On the other hand, CONPs are toxic to several types of human cancer cells.19,28,74 Cellular toxicity is attributed to the generation of ROS and the induction of oxidative stress, at least in part by the inherent oxidase activity of the nanoparticle core at acidic pH similar to that of cancer cells.13,19,28,69 CONPs can also produce ROS and initiate lipid peroxidation of the liposomal membrane, thereby regulating many signaling pathways and influencing the vital movements of cells. In particular, CONP treatment has been shown to induce glutathione oxidation, lipid peroxidation, and membrane damage in lung cancer cells.74 The generation of CONPs with a negative surface charge can induce preferential accumulation in acidic lysosomes within the cell, resulting in increased toxicity in cancer cells.

Conclusion

Differential cytotoxicity is important because one of the greatest challenges in chemotherapy is the inability of anticancer drugs to distinguish effectively between tumor cells and normal cells.

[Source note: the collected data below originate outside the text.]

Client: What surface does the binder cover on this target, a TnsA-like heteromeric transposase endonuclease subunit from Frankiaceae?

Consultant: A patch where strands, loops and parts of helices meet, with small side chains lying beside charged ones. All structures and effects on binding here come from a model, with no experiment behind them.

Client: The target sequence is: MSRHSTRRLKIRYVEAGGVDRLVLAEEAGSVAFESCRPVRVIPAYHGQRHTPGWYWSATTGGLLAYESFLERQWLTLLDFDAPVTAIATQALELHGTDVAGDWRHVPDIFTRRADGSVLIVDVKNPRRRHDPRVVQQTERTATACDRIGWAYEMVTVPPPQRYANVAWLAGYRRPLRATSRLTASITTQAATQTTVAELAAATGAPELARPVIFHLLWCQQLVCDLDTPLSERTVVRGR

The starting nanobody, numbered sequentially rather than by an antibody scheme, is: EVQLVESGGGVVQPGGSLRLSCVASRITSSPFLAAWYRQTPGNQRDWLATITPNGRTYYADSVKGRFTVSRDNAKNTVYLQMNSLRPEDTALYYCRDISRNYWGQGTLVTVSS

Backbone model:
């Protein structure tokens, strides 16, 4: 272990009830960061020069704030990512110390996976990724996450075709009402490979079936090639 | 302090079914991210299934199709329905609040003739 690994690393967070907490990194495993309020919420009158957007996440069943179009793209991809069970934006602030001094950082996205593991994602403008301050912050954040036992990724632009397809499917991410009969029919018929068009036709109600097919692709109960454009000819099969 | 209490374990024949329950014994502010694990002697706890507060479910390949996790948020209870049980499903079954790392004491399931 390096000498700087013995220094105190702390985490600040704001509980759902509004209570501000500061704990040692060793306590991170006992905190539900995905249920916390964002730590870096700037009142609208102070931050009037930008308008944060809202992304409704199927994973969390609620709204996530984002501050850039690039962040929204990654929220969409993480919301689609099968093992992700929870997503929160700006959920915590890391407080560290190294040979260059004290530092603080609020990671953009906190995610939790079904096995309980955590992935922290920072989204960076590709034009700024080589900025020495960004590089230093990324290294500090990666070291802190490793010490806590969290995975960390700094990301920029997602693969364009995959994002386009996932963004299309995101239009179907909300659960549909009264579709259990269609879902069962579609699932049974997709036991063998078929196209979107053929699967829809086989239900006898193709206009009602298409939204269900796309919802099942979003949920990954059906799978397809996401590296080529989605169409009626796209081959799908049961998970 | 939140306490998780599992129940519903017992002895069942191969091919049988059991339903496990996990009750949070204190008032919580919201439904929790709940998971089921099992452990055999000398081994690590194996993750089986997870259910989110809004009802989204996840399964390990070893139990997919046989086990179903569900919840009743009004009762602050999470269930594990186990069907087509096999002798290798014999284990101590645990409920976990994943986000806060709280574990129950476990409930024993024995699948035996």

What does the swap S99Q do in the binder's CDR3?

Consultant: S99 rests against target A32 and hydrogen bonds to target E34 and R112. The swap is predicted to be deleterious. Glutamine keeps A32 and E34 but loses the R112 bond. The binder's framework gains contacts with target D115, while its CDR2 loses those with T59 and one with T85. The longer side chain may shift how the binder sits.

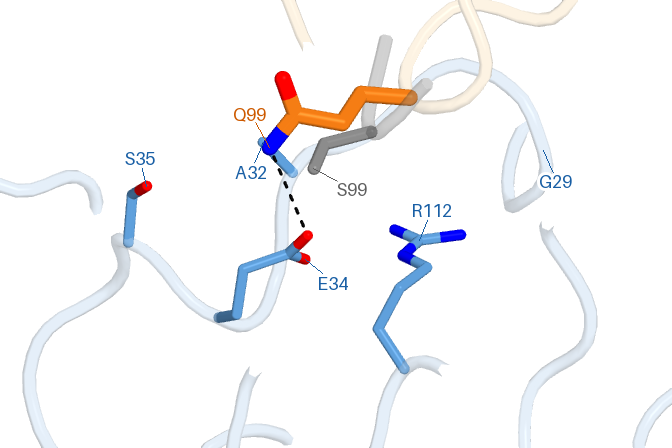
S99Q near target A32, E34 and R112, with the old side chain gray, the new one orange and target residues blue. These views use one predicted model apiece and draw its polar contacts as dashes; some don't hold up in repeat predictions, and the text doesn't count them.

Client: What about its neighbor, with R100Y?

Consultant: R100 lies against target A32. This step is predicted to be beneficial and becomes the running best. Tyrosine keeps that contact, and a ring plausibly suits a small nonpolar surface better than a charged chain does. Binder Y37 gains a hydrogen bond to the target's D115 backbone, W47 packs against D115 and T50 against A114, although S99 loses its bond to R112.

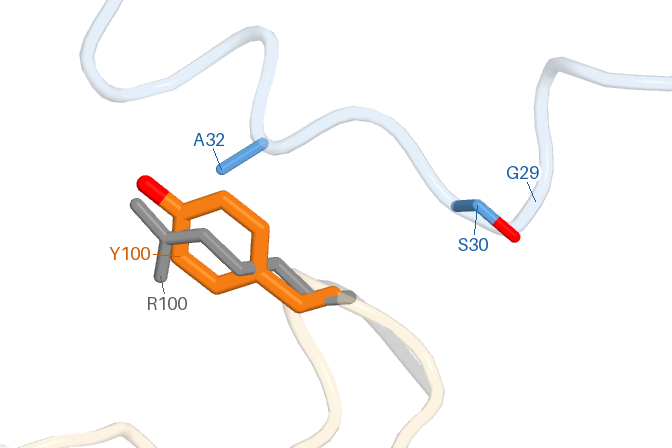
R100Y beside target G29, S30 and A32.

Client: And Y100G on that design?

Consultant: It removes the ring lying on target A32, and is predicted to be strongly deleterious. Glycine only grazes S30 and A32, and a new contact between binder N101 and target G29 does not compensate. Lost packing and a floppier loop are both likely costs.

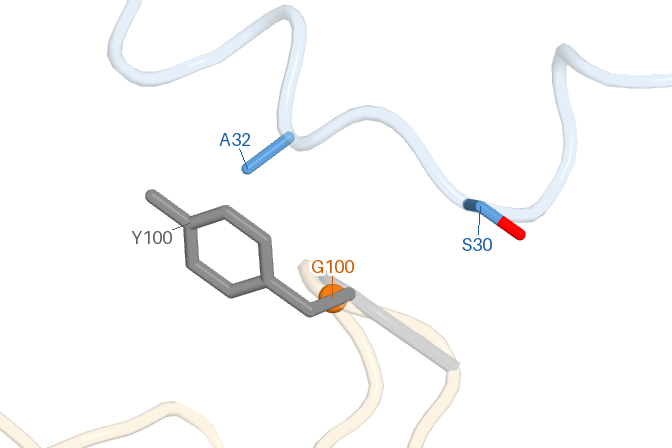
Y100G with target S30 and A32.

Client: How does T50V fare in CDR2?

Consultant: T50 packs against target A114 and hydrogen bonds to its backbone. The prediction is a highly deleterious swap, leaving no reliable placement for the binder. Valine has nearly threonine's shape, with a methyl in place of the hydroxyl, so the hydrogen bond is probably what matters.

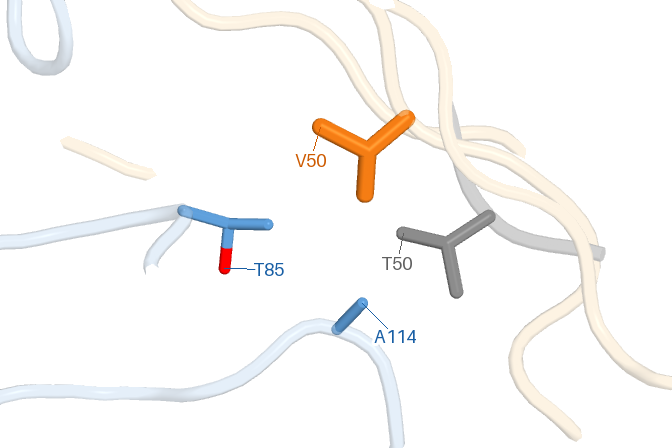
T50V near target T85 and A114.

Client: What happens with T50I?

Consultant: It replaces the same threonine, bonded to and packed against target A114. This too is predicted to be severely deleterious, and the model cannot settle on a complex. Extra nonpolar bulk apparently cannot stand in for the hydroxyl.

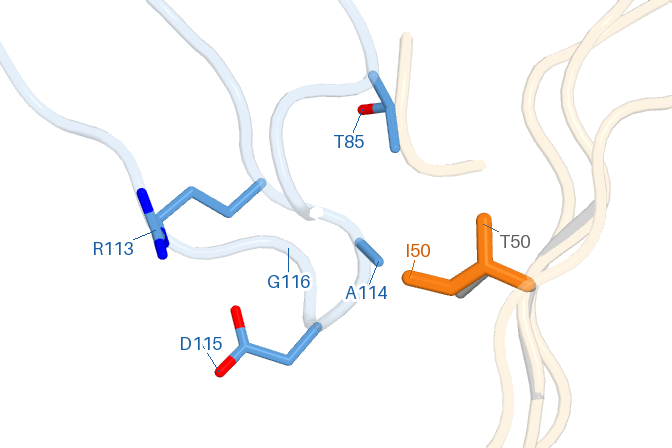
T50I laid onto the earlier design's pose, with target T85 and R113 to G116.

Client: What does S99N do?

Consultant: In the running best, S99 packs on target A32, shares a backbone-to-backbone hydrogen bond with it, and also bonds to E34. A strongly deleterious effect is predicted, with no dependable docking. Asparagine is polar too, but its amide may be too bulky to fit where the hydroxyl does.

Taken together, despite the fact that the number of potential applications for CONP-based therapies appears countless, given that ROS and oxidative stress linked to so many conditions, these results demonstrate that CONPs have selective cytotoxicity toward tumor cells, and indicate that CONPs might be a potential nanomedicine for cancer therapy and results pertaining to the potential application of CONPs for the treatment of numerous diseases are overwhelmingly positive thus far.

Acknowledgments

This study was supported by the National Natural Science Foundation of China (No 81301937) and by the International Cooperation Foundation of Shaanxi Province of China (No 2013KW-27-03).

Disclosure

The authors report no conflicts of interest in this work. This paper has not been published previously. This study will not be published elsewhere in the same form, in English or in any other language, without consent of the publisher.